I am a Research Assistant Professor at the Toyota Technological Institute at Chicago. Previously, I was a postdoctoral researcher at UC San Diego. During Spring 2015, I was a visiting scholar at the Simons Institute at UC Berkeley. I also spent two years in Europe, as a postdoctoral researcher at the Microsoft Research – Inria Joint Centre in Paris, and as an ERCIM Marie Curie fellow at Université Paris-Sud. I received my PhD in Electrical Engineering and Computer Science from MIT, while working at the Laboratory for Information and Decision Systems (LIDS). My research interests are broadly in statistics, information theory, machine learning, and their applications. In particular, I am interested in two extreme problems in statistics and machine learning: data scarcity and large datasets.
In situations with less data than traditionally assumed, one has to place structural assumptions in order to make statistical inference tasks well posed. I have spent a while studying rare probability estimation problems, in settings where outcomes are discrete. A natural structure in this case is a tail characterization of the probability distribution. This notion is prevalent in continuous problems, namely tail probability estimation, but I have shown that it is just as important in the discrete context. I continue to explore the implications and applications of this perspective to data compression with large alphabets and learning in data-starved regimes. In particular, I have been trying to combine such distributional structures with classical latent low-dimensional structures, such as low matrix rank. Some of the applications include natural language modeling, climate forecasting, and prediction of rare but impactful societal events.

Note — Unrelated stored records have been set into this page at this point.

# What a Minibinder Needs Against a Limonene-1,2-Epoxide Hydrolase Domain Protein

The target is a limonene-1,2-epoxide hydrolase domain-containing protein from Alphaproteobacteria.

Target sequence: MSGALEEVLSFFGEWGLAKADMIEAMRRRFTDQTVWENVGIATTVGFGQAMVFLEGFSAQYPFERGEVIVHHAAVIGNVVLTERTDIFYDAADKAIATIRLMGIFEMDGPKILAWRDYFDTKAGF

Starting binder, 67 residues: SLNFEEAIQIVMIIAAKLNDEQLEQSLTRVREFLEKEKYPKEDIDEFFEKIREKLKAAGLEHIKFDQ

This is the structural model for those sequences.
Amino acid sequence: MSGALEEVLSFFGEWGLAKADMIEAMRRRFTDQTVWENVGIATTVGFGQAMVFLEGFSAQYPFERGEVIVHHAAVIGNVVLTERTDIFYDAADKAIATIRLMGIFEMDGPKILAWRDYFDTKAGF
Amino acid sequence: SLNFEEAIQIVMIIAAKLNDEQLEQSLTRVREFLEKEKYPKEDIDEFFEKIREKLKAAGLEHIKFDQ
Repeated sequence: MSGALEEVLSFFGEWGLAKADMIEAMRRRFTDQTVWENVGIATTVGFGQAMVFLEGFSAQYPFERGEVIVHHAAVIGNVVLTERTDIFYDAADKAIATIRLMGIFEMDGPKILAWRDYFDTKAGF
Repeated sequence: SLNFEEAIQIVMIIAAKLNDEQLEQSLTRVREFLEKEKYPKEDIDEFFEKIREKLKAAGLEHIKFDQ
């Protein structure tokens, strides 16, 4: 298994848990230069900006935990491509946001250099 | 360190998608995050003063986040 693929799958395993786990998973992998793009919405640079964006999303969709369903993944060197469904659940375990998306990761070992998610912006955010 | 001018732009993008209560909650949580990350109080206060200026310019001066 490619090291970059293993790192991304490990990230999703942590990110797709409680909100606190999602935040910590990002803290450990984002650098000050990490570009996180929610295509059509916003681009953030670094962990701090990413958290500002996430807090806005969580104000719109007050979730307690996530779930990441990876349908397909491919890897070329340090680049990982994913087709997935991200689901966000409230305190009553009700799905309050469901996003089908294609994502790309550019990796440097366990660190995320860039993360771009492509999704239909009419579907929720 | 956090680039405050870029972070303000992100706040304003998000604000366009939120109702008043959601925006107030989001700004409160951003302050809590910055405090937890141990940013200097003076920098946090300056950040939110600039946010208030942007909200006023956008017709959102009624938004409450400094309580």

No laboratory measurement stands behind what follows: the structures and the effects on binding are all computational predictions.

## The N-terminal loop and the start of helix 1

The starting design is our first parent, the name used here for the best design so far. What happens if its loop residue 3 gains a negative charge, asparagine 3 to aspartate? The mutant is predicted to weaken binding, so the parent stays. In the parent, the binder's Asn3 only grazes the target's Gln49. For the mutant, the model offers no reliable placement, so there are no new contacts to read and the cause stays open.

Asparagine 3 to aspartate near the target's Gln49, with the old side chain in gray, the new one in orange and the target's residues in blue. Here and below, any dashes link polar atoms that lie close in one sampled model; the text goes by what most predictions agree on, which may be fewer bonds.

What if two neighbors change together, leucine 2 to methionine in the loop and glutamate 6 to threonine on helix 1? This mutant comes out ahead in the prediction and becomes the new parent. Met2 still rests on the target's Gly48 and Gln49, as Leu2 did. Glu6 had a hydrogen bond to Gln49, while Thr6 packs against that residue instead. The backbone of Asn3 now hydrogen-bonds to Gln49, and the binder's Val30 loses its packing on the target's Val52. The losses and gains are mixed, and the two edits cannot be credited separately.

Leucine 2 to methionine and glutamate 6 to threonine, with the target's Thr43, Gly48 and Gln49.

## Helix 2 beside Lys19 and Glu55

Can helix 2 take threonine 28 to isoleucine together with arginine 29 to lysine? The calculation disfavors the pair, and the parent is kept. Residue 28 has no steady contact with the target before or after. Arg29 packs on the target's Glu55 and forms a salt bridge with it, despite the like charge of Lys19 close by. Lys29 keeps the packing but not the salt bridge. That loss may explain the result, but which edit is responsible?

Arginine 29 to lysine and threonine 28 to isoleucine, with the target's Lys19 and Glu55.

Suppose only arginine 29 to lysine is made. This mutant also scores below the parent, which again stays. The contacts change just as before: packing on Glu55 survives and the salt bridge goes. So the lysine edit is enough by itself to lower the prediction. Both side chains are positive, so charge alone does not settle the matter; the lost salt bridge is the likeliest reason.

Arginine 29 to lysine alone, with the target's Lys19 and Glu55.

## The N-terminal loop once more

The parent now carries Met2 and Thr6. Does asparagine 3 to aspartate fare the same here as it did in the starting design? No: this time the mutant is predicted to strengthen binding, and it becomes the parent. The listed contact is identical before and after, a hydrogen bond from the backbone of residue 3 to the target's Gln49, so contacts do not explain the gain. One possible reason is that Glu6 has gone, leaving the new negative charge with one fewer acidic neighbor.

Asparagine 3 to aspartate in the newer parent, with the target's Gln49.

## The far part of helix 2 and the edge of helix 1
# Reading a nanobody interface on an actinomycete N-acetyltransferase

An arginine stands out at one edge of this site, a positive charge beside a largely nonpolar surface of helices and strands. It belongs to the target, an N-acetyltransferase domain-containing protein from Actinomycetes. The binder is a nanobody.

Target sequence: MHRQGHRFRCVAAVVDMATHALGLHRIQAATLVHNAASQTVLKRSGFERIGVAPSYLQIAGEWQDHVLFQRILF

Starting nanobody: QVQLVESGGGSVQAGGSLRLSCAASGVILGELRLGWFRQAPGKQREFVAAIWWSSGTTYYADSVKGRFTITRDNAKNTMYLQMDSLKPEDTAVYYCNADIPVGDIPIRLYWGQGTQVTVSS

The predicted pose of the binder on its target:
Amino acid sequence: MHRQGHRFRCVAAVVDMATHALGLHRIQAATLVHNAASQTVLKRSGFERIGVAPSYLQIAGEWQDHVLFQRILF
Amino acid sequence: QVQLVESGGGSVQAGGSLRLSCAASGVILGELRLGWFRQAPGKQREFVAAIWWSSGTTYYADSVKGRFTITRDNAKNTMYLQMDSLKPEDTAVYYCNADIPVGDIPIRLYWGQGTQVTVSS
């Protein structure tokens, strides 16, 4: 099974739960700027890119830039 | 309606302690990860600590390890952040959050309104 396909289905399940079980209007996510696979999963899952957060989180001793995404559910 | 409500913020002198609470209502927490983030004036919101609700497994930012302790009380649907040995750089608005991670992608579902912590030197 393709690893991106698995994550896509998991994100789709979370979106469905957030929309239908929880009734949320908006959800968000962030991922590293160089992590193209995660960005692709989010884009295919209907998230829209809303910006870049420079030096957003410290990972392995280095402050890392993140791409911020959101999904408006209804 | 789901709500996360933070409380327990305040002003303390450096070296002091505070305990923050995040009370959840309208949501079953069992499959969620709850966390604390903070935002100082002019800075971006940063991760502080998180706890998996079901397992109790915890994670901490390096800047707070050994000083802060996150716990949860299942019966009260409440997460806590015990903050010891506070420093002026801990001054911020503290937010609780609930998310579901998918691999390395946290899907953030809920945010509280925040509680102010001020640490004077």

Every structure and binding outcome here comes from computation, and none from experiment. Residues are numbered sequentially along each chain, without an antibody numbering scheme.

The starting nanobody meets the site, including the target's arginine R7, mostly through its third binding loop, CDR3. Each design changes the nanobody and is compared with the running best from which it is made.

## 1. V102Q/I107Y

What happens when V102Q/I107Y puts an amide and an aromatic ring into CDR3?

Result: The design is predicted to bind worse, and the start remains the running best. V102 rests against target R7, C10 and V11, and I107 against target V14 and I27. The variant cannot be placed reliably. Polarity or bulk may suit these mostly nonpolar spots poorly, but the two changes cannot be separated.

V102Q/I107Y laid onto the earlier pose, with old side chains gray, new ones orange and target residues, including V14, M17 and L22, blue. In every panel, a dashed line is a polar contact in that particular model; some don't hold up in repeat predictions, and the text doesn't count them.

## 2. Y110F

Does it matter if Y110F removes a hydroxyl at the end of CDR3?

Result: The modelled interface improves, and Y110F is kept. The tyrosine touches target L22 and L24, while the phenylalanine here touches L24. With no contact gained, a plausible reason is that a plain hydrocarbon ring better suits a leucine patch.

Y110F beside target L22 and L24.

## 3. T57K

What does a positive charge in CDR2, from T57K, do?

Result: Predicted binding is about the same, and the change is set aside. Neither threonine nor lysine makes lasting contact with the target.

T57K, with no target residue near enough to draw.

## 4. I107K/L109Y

As for large datasets, not only are efficient algorithms important to perform classical learning, but the additional data can be leveraged to improve performance. For example, selecting part of the data instead of the whole can help alleviate the computational difficulty. Such pruning, however, induces artificial data scarcity, and it becomes important to understand the resulting trade-offs between data size and computation. Some of my work in this shows that if data is summarized strategically, we can have genuine computation-statistics trade-offs: as more data becomes available, we can compute faster.